**Problem details**
Which lines below hold the word "interface"? Copy all of them.

**Records provided**
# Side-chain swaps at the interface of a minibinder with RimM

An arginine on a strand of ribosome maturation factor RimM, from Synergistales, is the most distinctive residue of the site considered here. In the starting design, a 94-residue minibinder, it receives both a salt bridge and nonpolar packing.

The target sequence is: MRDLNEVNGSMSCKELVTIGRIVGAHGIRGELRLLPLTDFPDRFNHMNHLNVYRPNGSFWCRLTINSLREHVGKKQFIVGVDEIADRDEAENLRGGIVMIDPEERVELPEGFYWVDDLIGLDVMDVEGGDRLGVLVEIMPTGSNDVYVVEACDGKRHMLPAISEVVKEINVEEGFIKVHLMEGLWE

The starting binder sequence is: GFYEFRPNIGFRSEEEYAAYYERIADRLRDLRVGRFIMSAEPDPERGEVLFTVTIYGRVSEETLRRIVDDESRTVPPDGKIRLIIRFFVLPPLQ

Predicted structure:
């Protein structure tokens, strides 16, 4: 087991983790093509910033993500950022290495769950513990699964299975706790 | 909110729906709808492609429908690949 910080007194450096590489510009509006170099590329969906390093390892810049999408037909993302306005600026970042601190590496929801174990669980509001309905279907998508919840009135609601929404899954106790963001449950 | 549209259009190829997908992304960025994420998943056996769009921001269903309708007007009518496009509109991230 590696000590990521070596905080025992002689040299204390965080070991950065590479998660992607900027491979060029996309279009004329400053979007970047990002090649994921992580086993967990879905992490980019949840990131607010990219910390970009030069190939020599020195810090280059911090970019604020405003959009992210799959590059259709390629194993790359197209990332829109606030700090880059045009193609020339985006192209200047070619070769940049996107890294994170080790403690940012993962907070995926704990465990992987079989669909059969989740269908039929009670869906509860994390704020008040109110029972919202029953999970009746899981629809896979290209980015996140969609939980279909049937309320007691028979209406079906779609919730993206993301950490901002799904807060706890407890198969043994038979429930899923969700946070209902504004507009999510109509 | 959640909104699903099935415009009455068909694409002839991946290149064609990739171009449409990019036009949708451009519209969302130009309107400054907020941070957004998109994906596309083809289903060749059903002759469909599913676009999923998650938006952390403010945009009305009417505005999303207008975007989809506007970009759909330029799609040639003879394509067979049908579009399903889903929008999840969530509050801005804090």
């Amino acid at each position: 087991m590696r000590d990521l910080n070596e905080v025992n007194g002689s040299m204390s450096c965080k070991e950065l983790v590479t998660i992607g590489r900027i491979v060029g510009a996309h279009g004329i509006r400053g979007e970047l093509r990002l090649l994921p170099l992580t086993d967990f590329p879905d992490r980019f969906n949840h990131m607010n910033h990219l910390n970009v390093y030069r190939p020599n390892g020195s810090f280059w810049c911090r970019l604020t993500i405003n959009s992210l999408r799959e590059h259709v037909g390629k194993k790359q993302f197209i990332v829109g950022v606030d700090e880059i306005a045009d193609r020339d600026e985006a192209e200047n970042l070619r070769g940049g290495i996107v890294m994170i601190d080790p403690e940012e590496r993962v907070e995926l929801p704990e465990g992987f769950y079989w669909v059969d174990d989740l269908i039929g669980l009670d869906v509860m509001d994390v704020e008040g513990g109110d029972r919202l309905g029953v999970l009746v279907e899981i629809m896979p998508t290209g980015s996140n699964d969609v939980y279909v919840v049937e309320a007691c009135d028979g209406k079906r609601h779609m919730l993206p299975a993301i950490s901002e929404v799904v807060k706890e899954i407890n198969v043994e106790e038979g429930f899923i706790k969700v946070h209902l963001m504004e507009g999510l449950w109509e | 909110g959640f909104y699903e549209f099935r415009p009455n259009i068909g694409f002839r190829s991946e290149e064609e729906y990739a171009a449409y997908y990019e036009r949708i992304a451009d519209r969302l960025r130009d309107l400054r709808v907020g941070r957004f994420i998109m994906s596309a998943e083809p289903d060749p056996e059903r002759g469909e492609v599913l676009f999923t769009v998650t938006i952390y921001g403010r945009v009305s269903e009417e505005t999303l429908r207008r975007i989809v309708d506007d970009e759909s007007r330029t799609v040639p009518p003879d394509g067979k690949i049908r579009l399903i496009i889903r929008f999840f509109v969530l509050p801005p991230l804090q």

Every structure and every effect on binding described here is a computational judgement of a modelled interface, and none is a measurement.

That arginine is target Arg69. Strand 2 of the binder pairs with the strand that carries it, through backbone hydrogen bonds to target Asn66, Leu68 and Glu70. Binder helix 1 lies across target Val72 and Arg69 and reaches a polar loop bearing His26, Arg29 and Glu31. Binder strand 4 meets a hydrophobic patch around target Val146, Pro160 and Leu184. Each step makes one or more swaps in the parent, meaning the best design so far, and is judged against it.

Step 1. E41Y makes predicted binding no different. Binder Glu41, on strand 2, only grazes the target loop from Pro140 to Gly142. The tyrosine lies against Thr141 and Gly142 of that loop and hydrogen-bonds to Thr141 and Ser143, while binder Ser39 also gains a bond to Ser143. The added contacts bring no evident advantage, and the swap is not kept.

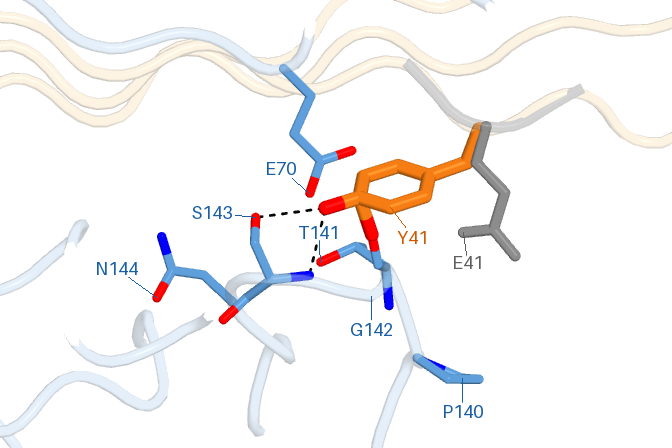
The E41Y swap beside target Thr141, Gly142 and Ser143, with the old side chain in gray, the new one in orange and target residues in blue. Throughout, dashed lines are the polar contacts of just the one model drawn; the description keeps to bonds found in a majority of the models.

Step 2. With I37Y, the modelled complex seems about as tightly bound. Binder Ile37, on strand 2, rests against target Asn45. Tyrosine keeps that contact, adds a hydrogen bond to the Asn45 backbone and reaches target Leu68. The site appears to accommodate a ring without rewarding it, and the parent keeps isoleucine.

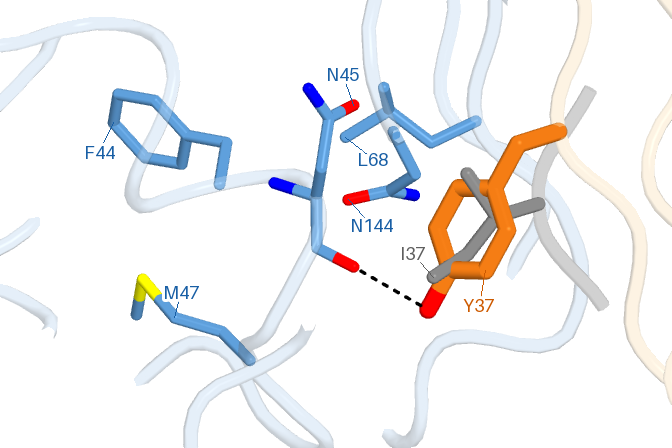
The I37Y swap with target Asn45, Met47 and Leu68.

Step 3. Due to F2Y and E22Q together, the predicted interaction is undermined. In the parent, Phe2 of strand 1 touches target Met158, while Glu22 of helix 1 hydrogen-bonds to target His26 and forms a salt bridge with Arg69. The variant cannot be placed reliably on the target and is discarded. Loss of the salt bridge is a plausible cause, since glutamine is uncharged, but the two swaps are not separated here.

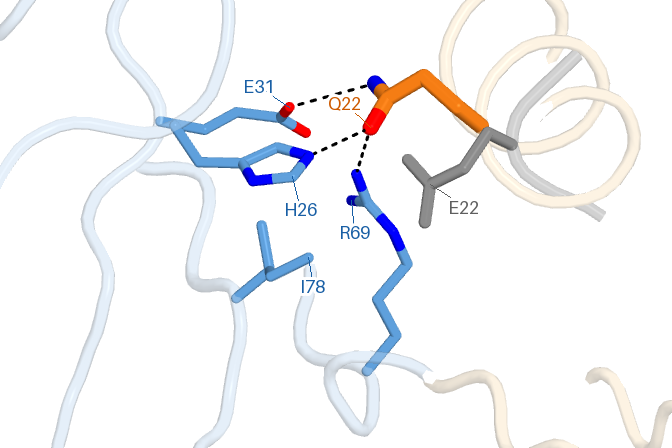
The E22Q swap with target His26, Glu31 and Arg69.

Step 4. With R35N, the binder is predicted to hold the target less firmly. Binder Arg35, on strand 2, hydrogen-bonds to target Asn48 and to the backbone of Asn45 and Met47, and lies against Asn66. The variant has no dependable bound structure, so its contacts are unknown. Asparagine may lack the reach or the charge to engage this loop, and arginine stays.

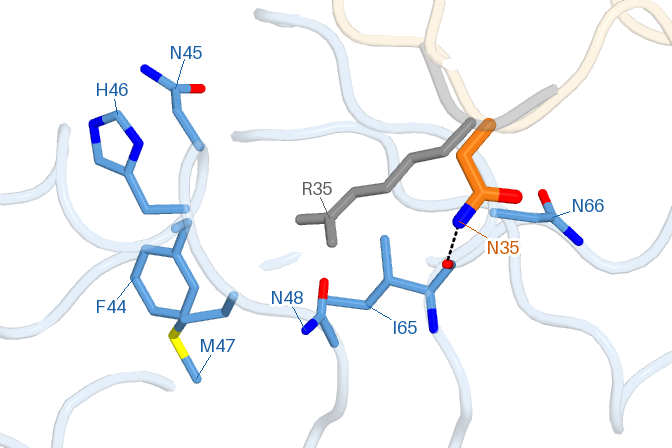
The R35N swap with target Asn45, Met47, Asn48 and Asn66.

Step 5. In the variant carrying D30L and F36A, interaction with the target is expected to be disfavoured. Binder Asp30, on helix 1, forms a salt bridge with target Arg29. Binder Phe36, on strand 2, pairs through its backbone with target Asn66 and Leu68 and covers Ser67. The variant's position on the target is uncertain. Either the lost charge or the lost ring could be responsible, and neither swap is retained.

**Result**
# Side-chain swaps at the interface of a minibinder with RimM
Every structure and every effect on binding described here is a computational judgement of a modelled interface, and none is a measurement.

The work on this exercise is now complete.